IIRC, the Befunge-98 interpreter (by the Mycology test suite dude),
CCBI, was written in D 1.0. (Win32 only? I forget ....) I haven't used
it lately, and honestly I preferred noodling with my own wimpier B93
interpreters, but I don't think it ran under HX emulation in DOS.
Though I'm pretty sure OPTLINK ran under HX, but I rarely needed it.
DMC overall probably runs, but I don't remember trying. (Maybe it
needs MSVCRT? Try using the old one from ReactOS 0.3.14 [sic].) Most
of us prefer OpenWatcom since it can build the FD kernel. (Is there
really no support for DMC? I vaguely remember "something" had some
ifdefs for it.)

> 5. Sorry, the D programming language does not support 16 bit development.

IIRC, you used to link to the (now defunct) website of the X32 DOS
extender, which was supported by your compiler. I think I once tried
emailing you about the broken link, but you never responded. I never
really used it, but I've probably got the .ZIP around here somewhere.
(IIRC, it could use 3 GB of RAM ... but not under XP?)

We still have DJGPP being updated (barely), and that's 32-bit DPMI.
GCC/G++ 8.2.0 is latest release (and BinUtils 2.31.1, plus DJDEV 2.05
from 2015). CWSDPMI r7 enables SSE for us (but no AVX, not that I
care).

Also, Free Pascal is still updated (3.0.4), and it has 32-bit DPMI
(Go32v2) as well as a relatively new (i8086-msdos) 16-bit real-mode
target (since 2015). IIRC, one of your bragging points about DMC's C++
was exception handling even for 16-bit DOS. I don't really grok the
Delphi dialect, so I can't say for sure how well it's supported (esp.
for i8086-msdos), but it supports exceptions too.
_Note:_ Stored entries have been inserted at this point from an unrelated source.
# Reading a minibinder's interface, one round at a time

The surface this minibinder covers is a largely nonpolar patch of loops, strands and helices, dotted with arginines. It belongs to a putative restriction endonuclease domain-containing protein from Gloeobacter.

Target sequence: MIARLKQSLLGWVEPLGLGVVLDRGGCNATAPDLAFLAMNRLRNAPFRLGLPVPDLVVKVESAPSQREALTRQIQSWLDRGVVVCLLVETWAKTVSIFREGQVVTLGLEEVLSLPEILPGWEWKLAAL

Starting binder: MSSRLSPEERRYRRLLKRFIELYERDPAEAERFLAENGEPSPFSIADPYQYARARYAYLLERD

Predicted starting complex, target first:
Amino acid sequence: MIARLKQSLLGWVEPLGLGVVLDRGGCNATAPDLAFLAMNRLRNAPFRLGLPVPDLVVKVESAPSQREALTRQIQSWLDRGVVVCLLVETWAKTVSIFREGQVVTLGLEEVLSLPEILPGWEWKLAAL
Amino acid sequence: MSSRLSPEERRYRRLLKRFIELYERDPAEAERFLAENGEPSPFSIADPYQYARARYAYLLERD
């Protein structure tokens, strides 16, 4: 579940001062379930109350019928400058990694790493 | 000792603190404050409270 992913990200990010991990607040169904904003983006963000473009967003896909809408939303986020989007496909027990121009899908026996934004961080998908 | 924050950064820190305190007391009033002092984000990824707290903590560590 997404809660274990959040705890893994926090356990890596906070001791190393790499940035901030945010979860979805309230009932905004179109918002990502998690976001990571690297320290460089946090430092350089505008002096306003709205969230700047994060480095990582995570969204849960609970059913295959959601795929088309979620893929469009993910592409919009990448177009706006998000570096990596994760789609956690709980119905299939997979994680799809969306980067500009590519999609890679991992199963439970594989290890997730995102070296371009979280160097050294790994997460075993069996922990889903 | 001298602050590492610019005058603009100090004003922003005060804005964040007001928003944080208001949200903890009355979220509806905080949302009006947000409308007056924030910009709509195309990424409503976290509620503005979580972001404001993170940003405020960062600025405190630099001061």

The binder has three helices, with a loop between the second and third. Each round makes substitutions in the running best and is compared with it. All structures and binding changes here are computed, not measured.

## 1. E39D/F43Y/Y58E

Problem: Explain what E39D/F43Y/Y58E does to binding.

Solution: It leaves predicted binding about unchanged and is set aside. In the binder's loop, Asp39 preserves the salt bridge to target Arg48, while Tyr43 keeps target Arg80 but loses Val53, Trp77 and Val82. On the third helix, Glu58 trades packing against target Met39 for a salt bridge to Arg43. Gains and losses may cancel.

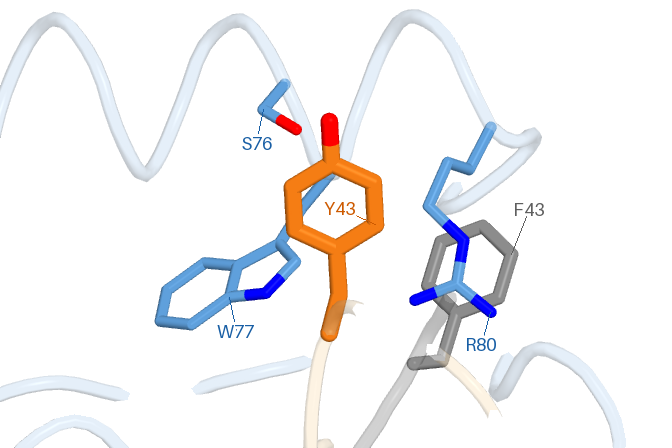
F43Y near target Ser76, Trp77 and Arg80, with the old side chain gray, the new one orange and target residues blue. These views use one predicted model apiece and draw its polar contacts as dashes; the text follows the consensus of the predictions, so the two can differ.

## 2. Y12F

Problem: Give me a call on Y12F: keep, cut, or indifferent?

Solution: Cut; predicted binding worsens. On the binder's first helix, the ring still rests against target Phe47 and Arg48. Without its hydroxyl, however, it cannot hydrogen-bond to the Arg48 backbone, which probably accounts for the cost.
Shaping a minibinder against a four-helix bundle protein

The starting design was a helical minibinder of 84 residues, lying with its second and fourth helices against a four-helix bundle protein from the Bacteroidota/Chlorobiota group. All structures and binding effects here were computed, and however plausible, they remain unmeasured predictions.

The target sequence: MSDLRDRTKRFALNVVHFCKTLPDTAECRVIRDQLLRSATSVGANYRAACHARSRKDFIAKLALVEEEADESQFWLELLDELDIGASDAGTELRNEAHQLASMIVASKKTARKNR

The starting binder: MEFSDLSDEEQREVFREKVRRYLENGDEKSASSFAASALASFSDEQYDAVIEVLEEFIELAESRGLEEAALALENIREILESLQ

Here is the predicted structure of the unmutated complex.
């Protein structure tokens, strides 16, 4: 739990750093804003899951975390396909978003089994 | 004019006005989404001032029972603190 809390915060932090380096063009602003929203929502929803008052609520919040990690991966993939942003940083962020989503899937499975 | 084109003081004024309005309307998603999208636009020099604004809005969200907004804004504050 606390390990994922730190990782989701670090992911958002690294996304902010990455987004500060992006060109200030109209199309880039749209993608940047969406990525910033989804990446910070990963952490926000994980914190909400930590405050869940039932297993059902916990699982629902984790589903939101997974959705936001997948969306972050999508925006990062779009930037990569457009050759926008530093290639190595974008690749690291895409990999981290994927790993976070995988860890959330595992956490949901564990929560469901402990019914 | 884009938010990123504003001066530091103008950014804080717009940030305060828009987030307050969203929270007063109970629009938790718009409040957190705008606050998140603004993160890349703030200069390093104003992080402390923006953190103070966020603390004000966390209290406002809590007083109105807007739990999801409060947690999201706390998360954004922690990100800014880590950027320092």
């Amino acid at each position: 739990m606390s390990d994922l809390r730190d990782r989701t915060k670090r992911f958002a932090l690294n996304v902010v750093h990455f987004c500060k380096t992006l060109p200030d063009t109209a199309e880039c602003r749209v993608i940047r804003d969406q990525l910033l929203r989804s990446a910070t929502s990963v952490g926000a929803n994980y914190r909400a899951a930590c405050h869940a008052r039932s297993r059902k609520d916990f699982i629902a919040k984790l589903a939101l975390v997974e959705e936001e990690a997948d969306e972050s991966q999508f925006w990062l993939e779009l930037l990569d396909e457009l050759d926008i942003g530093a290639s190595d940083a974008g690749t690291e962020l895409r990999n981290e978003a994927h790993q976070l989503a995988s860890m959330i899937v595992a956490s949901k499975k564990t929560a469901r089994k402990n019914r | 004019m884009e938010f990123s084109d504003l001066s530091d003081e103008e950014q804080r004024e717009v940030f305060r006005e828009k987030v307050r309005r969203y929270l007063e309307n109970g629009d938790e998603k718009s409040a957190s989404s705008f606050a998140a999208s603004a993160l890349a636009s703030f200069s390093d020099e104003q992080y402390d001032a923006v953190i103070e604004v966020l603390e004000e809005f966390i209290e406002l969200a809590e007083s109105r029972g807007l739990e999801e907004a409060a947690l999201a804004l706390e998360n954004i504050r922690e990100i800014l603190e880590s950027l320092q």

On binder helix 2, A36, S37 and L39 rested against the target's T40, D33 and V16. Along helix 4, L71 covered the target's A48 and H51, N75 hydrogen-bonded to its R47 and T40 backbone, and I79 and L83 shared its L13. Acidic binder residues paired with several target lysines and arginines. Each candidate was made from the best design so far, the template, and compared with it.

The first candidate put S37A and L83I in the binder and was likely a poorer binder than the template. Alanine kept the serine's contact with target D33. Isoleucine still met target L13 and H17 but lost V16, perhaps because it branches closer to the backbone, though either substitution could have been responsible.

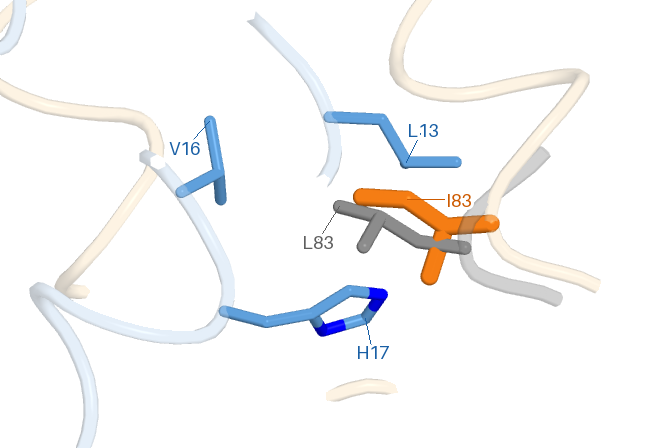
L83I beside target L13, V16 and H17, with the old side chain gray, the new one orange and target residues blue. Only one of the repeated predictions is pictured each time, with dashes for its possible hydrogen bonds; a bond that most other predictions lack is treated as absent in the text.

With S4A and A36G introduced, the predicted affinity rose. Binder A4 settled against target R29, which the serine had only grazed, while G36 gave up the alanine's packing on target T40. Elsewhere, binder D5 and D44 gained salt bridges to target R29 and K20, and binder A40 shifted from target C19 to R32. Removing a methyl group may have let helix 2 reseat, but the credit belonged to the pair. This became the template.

These days I mostly prefer (Turbo) Pascal dialect. IIRC, you had
several complaints about Pascal (of which I forget the details). All I
remember is you really liked nested functions, so I remember quoting
that to someone else on another forum.

Kudos to you, your efforts, health, success, etc. (Sorry for the ramble.)